#### YOUR OBJECTIVE:
Match the string "Fusobacterium" against each line below, and copy every line that matches.

PROVIDED MATERIAL: Begin

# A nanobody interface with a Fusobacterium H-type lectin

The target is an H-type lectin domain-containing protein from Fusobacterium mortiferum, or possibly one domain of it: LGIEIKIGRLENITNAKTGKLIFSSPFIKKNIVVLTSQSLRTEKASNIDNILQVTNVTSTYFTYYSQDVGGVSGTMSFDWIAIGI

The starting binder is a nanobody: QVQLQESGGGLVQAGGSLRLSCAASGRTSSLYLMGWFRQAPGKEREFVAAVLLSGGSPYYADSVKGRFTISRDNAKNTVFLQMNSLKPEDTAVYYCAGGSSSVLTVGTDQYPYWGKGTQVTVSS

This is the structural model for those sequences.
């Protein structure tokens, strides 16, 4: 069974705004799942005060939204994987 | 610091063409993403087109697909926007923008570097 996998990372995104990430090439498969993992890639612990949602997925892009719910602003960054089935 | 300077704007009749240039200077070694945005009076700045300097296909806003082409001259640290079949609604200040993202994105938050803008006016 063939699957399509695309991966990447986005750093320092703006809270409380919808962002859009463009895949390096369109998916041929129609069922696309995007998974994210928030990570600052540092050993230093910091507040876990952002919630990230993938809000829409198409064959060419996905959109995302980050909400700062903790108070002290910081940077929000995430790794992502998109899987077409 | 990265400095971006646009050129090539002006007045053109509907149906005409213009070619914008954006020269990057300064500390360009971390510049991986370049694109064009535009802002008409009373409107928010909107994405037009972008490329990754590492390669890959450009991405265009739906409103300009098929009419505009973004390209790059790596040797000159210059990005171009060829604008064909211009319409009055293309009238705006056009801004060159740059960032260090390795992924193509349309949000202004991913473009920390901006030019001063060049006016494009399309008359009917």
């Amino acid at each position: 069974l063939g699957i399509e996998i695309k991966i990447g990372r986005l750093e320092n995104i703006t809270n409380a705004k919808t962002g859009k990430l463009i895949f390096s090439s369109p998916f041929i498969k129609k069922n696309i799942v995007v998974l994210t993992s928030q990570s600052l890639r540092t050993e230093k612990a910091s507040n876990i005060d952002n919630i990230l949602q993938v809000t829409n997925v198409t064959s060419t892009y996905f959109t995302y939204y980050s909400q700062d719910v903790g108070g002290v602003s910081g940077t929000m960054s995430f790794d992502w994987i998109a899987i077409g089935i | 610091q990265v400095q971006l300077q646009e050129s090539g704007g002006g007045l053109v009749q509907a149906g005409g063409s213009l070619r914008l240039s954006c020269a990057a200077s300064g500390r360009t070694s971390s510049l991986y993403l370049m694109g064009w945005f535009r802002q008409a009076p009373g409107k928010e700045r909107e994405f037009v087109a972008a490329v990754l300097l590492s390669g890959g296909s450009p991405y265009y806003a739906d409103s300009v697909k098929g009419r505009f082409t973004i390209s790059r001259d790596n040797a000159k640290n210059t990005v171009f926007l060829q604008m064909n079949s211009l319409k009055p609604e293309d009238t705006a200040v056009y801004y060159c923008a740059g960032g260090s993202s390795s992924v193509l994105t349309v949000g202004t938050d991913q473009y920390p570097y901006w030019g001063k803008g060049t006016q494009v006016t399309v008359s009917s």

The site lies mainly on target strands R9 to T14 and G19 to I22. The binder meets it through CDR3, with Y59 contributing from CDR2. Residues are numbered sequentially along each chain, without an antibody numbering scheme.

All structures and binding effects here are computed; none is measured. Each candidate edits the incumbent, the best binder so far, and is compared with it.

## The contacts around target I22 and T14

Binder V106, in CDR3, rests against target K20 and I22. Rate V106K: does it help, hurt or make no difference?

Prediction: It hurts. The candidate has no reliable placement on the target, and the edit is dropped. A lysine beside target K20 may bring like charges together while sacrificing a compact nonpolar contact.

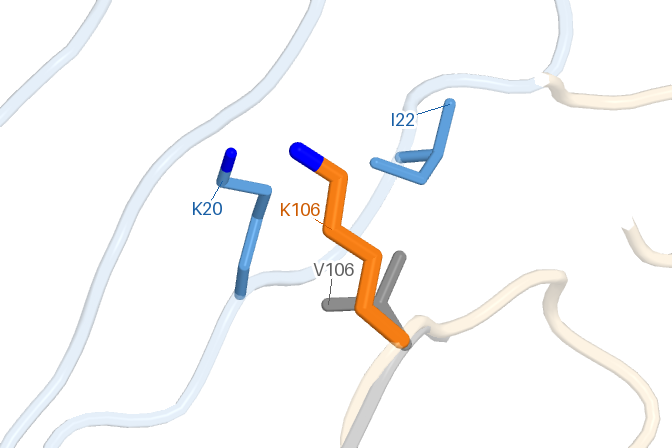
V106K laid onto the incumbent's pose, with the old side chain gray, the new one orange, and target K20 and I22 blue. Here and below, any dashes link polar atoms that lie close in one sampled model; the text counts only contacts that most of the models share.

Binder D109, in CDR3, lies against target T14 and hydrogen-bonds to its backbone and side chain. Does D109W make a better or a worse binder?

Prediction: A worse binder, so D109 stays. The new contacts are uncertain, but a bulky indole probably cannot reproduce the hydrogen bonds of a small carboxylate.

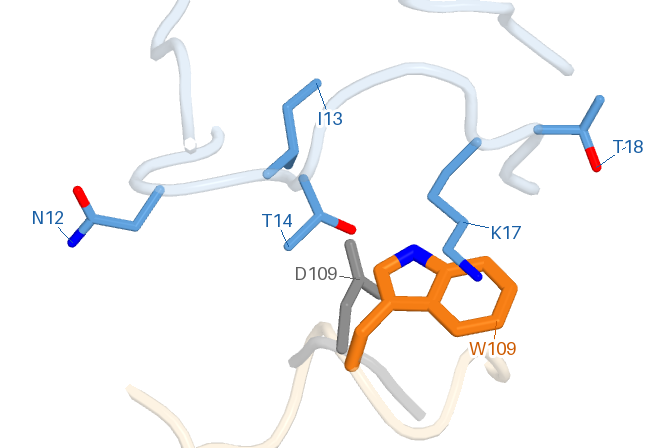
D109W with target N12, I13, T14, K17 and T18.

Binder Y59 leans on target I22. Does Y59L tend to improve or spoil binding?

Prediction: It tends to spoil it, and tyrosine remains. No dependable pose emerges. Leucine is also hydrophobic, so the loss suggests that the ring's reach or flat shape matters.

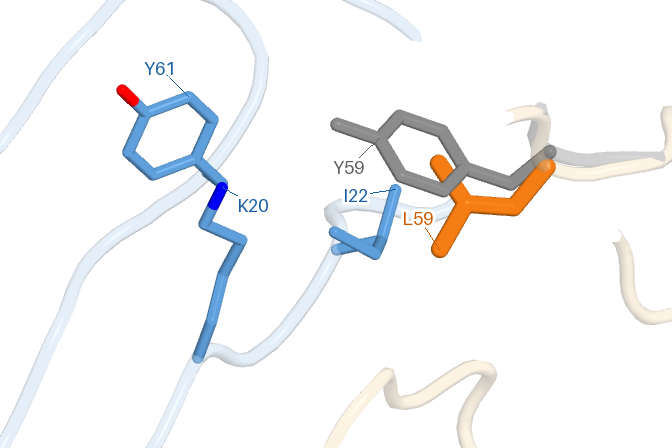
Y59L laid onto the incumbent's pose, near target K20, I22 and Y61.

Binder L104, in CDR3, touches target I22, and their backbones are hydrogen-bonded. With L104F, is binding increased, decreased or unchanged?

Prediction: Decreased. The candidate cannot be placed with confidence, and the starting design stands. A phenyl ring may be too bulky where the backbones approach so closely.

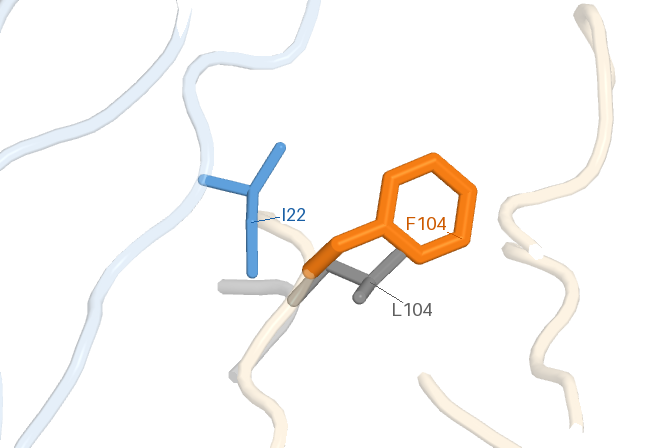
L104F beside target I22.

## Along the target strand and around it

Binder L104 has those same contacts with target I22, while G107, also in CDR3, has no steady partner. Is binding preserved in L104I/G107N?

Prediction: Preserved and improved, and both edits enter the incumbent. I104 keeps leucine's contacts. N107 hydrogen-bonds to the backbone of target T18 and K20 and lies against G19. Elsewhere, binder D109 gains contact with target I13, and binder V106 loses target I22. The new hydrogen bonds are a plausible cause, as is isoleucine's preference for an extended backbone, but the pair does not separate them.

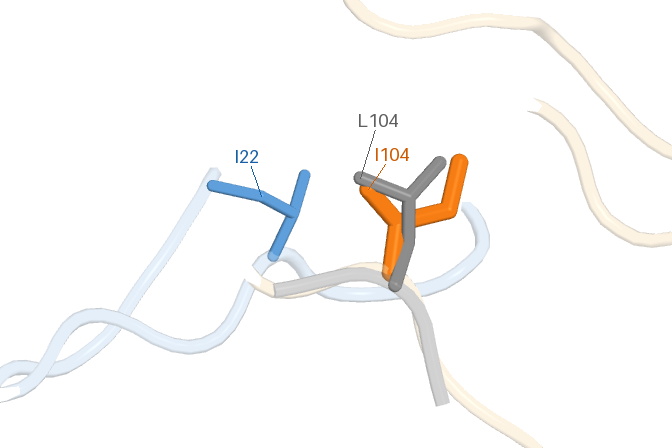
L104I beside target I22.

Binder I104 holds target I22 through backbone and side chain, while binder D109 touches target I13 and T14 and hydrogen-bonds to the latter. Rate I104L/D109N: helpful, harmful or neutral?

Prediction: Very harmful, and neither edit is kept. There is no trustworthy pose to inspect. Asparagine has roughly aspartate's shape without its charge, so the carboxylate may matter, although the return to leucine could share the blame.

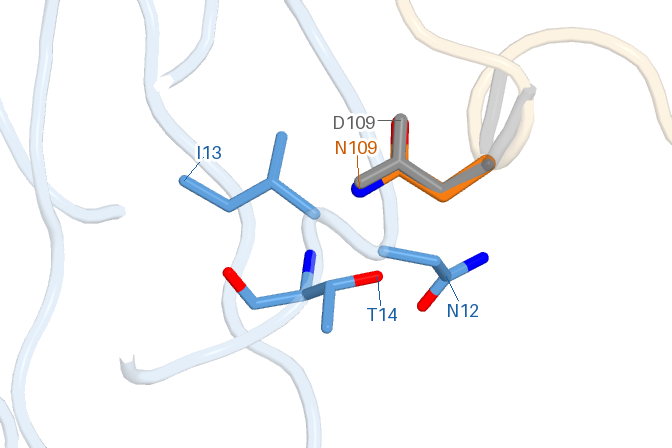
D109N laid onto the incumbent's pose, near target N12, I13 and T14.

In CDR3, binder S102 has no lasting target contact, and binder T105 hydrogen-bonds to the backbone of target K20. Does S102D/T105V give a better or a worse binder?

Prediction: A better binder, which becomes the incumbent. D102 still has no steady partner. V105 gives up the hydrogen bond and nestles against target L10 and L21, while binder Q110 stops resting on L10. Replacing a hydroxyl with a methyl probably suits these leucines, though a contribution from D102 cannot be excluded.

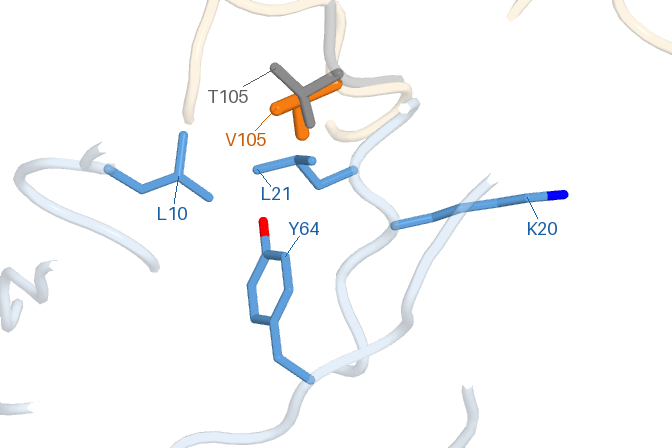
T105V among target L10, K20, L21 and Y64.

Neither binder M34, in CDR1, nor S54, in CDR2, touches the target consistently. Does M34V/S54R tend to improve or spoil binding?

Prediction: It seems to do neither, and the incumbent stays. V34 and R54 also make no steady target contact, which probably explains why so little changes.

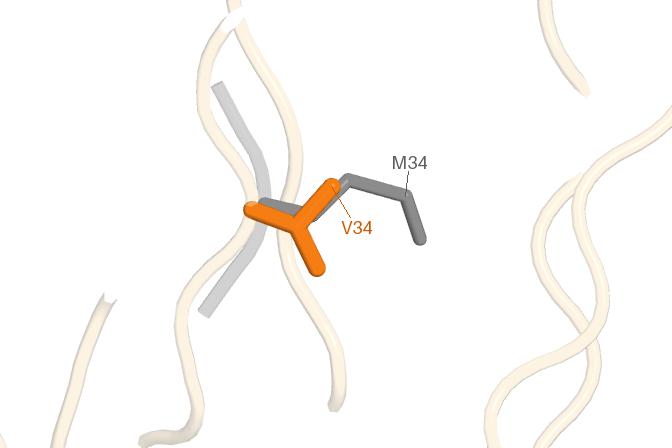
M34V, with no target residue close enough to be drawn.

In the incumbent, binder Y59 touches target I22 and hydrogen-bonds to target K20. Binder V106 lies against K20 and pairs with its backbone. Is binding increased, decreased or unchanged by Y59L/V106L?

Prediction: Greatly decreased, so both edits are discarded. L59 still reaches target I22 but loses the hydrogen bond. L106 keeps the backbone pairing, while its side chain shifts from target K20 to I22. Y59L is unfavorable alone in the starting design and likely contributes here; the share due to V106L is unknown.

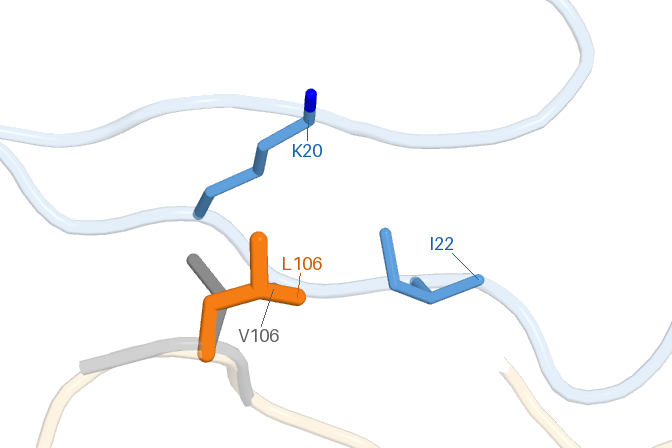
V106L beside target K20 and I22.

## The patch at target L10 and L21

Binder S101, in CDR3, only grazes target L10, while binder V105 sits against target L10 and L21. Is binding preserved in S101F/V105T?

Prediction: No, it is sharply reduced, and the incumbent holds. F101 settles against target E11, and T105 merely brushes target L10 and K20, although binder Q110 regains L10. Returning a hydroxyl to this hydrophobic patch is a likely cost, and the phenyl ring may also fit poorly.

PROVIDED MATERIAL: End

#### WRITTEN REPLY:
# A nanobody interface with a Fusobacterium H-type lectin
The target is an H-type lectin domain-containing protein from Fusobacterium mortiferum, or possibly one domain of it: LGIEIKIGRLENITNAKTGKLIFSSPFIKKNIVVLTSQSLRTEKASNIDNILQVTNVTSTYFTYYSQDVGGVSGTMSFDWIAIGI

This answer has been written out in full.